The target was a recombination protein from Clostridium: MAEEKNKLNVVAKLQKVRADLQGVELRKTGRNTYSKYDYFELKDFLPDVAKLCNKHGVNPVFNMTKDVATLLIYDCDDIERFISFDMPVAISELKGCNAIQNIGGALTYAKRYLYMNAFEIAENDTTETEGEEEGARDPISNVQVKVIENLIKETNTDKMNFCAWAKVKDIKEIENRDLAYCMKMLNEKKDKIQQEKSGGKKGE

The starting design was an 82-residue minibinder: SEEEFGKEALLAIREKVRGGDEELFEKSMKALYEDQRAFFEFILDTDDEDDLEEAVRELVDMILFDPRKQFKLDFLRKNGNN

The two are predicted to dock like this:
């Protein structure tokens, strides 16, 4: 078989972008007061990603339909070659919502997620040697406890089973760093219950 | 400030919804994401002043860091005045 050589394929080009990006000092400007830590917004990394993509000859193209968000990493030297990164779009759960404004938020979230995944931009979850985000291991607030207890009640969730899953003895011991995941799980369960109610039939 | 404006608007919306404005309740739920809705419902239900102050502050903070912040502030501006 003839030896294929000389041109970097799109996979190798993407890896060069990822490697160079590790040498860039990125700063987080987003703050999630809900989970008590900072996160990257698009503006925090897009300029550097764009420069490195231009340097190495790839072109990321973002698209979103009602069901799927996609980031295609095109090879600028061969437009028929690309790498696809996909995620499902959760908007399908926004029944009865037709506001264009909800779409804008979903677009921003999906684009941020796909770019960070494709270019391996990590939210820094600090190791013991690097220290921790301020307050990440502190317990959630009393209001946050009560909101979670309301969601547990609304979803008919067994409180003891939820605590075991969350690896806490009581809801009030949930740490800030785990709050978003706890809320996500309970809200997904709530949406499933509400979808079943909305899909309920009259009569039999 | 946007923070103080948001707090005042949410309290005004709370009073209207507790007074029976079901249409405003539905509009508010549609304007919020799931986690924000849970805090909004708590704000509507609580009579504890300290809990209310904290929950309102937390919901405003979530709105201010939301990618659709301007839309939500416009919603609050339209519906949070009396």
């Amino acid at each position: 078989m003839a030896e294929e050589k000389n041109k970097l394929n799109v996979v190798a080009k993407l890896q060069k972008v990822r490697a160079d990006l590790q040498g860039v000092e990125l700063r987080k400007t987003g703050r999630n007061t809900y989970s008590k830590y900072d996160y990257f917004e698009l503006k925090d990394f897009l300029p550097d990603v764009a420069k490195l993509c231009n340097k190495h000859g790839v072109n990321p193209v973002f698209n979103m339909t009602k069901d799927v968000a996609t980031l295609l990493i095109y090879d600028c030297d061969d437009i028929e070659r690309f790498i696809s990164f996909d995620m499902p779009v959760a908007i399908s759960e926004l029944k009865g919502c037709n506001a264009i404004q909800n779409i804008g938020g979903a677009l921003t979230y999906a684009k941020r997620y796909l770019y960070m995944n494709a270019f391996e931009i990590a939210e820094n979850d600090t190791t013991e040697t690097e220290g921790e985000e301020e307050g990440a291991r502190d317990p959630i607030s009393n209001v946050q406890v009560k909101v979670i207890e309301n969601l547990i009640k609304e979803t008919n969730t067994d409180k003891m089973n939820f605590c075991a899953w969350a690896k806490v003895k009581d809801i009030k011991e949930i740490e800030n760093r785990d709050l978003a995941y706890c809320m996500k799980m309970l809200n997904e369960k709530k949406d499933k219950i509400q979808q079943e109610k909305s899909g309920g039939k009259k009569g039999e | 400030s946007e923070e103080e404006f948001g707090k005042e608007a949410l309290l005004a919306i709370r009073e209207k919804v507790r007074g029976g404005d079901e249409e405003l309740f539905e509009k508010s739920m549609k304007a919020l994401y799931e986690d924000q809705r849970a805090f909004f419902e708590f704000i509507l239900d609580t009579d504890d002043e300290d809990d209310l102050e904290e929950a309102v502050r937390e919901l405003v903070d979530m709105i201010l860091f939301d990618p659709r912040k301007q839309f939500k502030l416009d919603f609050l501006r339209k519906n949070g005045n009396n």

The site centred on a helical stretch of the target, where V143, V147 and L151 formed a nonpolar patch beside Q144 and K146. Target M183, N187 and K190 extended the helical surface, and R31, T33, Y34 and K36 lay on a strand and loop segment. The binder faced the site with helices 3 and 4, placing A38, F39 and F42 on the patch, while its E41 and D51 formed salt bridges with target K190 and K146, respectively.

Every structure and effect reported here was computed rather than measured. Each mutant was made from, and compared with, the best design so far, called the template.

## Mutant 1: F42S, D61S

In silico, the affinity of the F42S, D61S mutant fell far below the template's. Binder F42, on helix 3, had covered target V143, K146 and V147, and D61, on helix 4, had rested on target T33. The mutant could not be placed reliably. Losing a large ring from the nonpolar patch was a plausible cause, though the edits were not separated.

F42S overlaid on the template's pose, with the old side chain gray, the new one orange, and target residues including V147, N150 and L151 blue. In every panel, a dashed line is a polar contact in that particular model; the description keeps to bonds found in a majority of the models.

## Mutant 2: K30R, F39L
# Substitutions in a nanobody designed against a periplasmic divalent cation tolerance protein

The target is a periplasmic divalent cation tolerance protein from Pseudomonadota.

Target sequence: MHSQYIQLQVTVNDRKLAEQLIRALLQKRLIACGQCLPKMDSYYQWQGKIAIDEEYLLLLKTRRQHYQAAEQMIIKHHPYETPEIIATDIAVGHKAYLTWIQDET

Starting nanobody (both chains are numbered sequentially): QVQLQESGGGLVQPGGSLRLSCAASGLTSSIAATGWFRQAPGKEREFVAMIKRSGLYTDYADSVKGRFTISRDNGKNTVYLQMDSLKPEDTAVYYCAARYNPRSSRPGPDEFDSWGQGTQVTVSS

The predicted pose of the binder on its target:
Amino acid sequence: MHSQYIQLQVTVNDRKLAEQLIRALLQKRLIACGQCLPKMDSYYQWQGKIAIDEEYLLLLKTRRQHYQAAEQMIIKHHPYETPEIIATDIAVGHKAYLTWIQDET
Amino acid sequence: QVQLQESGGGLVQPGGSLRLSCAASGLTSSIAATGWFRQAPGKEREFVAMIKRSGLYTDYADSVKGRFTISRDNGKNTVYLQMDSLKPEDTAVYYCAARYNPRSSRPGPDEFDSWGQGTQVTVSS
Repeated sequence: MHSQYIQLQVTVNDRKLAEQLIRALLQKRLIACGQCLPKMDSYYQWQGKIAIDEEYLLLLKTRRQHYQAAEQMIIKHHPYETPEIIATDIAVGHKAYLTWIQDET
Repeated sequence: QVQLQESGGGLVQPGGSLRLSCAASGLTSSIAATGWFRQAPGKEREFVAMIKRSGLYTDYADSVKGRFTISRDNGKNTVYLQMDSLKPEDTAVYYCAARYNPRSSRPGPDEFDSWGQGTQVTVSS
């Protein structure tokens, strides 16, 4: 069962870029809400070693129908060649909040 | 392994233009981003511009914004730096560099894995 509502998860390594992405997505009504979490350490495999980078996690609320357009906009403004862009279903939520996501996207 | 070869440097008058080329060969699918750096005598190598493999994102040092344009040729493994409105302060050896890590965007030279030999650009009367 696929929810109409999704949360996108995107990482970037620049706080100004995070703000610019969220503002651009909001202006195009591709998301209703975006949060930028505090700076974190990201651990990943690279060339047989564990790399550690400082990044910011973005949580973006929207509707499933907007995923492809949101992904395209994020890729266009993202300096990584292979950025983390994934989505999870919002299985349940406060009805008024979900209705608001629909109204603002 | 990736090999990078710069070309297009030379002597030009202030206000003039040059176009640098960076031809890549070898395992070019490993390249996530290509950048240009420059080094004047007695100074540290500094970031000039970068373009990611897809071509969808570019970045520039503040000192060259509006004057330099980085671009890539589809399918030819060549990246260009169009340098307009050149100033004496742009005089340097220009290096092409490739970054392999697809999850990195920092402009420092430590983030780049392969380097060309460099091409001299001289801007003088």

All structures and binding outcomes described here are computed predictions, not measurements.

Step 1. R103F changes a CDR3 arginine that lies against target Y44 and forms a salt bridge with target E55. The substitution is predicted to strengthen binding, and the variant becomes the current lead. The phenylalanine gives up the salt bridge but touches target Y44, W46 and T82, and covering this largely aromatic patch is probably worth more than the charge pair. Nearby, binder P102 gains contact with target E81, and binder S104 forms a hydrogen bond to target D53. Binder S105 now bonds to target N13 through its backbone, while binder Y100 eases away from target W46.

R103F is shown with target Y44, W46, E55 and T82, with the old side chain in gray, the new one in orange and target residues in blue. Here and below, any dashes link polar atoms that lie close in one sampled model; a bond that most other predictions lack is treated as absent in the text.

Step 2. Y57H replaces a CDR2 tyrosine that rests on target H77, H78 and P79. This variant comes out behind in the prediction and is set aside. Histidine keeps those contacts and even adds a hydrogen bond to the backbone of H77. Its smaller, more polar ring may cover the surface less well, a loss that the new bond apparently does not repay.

* * *

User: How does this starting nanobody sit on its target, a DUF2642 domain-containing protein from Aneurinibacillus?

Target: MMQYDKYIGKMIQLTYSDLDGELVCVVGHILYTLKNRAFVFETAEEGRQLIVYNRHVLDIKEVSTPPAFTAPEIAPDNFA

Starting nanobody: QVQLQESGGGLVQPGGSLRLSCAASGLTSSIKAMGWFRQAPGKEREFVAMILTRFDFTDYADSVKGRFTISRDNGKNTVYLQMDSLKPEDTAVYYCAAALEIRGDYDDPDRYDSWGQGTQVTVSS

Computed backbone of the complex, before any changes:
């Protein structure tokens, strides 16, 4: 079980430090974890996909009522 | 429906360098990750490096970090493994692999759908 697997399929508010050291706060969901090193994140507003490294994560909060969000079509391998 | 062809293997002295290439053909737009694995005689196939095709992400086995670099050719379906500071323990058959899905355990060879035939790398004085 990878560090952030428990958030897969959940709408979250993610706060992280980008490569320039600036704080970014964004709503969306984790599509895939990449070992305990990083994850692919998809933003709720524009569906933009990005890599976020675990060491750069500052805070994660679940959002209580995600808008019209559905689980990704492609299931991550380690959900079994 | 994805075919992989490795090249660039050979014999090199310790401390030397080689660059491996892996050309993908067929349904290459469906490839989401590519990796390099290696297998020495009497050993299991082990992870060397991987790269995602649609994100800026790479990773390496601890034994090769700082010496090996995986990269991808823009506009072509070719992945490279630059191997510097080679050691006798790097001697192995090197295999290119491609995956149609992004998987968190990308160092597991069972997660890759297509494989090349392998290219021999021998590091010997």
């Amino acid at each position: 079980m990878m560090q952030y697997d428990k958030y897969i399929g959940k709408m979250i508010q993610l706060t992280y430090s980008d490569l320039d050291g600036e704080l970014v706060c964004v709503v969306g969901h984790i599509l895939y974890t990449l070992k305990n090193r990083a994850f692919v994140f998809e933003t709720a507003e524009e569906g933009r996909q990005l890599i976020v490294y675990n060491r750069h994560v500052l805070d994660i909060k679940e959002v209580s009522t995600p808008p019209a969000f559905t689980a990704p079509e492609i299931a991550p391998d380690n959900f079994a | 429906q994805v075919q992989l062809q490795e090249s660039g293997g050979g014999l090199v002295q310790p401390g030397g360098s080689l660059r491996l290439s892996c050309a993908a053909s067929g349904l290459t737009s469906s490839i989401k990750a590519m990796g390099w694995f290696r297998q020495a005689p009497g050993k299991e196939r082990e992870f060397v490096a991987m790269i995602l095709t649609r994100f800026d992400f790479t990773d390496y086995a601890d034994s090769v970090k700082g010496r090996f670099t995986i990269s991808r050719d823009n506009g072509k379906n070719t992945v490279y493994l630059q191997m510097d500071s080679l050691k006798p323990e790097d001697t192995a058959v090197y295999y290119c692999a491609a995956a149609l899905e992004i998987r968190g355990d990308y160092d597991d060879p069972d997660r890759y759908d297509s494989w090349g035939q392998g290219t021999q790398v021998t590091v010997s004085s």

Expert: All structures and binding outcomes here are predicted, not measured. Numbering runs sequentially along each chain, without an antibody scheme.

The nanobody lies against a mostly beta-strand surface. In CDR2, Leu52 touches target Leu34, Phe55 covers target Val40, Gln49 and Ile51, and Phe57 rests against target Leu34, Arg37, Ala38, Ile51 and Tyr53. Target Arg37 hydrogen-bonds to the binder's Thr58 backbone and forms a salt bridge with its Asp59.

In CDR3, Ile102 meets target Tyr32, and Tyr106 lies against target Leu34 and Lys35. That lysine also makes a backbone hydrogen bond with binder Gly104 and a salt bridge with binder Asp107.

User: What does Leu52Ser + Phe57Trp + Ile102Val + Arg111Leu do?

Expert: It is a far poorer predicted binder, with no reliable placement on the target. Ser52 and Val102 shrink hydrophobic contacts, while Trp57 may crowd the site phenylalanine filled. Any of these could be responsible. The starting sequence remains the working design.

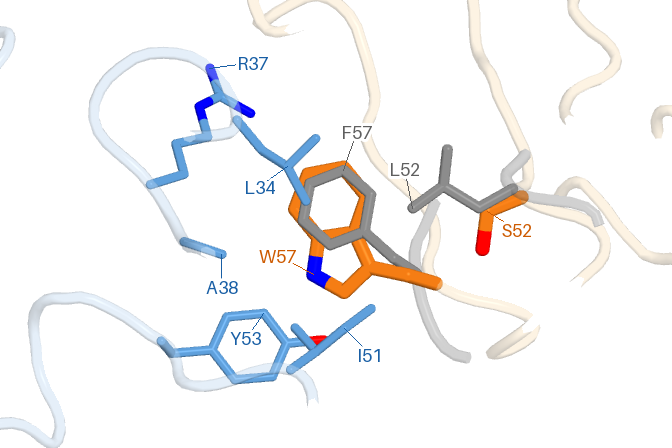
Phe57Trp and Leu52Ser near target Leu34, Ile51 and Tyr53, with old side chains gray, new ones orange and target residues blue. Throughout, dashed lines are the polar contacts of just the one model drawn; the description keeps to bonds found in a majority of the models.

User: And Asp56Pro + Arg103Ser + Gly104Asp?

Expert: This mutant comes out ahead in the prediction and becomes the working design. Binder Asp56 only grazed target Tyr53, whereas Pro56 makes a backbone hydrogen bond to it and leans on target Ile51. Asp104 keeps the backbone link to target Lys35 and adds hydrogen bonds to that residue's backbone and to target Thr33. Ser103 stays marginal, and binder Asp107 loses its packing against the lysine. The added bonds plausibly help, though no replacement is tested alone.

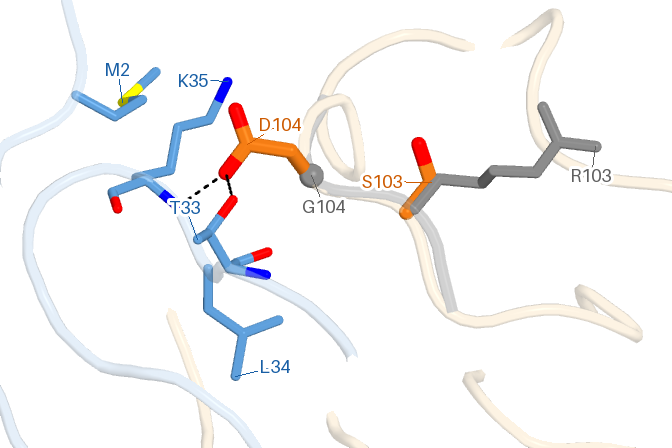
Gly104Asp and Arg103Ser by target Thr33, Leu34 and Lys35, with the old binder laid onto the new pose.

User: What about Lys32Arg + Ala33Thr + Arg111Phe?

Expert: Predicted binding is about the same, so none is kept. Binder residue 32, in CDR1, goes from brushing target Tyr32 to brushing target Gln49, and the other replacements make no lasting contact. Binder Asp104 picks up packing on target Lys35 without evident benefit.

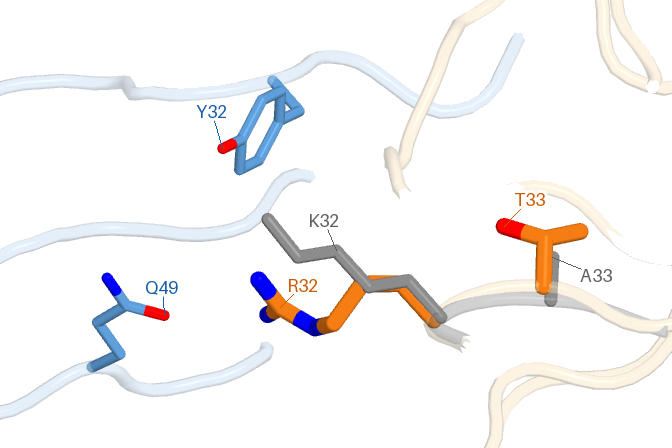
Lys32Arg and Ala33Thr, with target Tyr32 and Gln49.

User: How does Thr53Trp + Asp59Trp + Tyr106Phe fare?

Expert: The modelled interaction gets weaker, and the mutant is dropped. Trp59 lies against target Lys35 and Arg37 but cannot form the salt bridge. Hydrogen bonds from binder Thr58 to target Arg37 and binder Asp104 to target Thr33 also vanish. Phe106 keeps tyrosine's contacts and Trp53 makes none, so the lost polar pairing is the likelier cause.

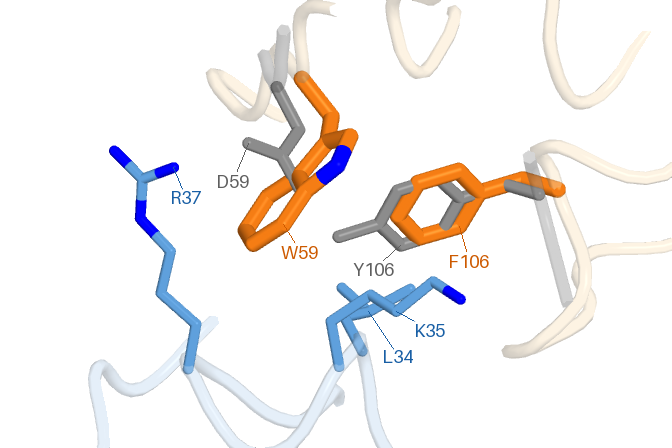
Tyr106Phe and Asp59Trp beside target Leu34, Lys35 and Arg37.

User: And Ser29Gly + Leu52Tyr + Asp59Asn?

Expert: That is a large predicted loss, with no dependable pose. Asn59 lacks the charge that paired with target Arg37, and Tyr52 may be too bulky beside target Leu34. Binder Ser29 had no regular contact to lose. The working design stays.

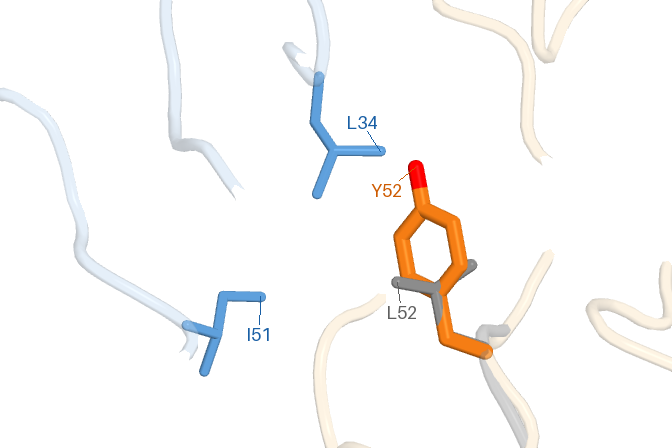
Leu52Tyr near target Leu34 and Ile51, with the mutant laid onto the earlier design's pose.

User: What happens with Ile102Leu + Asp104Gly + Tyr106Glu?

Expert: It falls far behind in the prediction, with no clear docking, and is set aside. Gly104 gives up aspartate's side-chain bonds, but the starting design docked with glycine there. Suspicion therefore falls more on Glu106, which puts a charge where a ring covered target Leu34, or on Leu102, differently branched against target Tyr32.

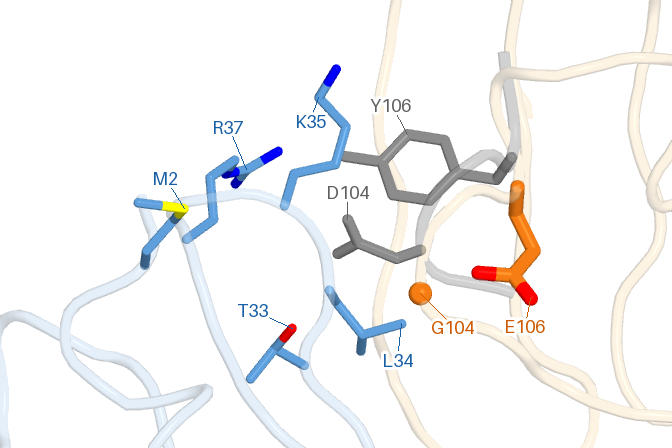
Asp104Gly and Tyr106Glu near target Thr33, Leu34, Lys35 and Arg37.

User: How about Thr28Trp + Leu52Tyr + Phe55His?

REQUIRED WORK ▸ Copy word for word the lines of the records above from the one with "Expert: Predicted binding" up to and including the one with "User: How about". Skip the pictures.

RESULT OF THIS EXERCISE ▸
Expert: Predicted binding is about the same, so none is kept. Binder residue 32, in CDR1, goes from brushing target Tyr32 to brushing target Gln49, and the other replacements make no lasting contact. Binder Asp104 picks up packing on target Lys35 without evident benefit.

Lys32Arg and Ala33Thr, with target Tyr32 and Gln49.

User: How does Thr53Trp + Asp59Trp + Tyr106Phe fare?

Expert: The modelled interaction gets weaker, and the mutant is dropped. Trp59 lies against target Lys35 and Arg37 but cannot form the salt bridge. Hydrogen bonds from binder Thr58 to target Arg37 and binder Asp104 to target Thr33 also vanish. Phe106 keeps tyrosine's contacts and Trp53 makes none, so the lost polar pairing is the likelier cause.

Tyr106Phe and Asp59Trp beside target Leu34, Lys35 and Arg37.

User: And Ser29Gly + Leu52Tyr + Asp59Asn?

Expert: That is a large predicted loss, with no dependable pose. Asn59 lacks the charge that paired with target Arg37, and Tyr52 may be too bulky beside target Leu34. Binder Ser29 had no regular contact to lose. The working design stays.

Leu52Tyr near target Leu34 and Ile51, with the mutant laid onto the earlier design's pose.

User: What happens with Ile102Leu + Asp104Gly + Tyr106Glu?

Expert: It falls far behind in the prediction, with no clear docking, and is set aside. Gly104 gives up aspartate's side-chain bonds, but the starting design docked with glycine there. Suspicion therefore falls more on Glu106, which puts a charge where a ring covered target Leu34, or on Leu102, differently branched against target Tyr32.

Asp104Gly and Tyr106Glu near target Thr33, Leu34, Lys35 and Arg37.

User: How about Thr28Trp + Leu52Tyr + Phe55His?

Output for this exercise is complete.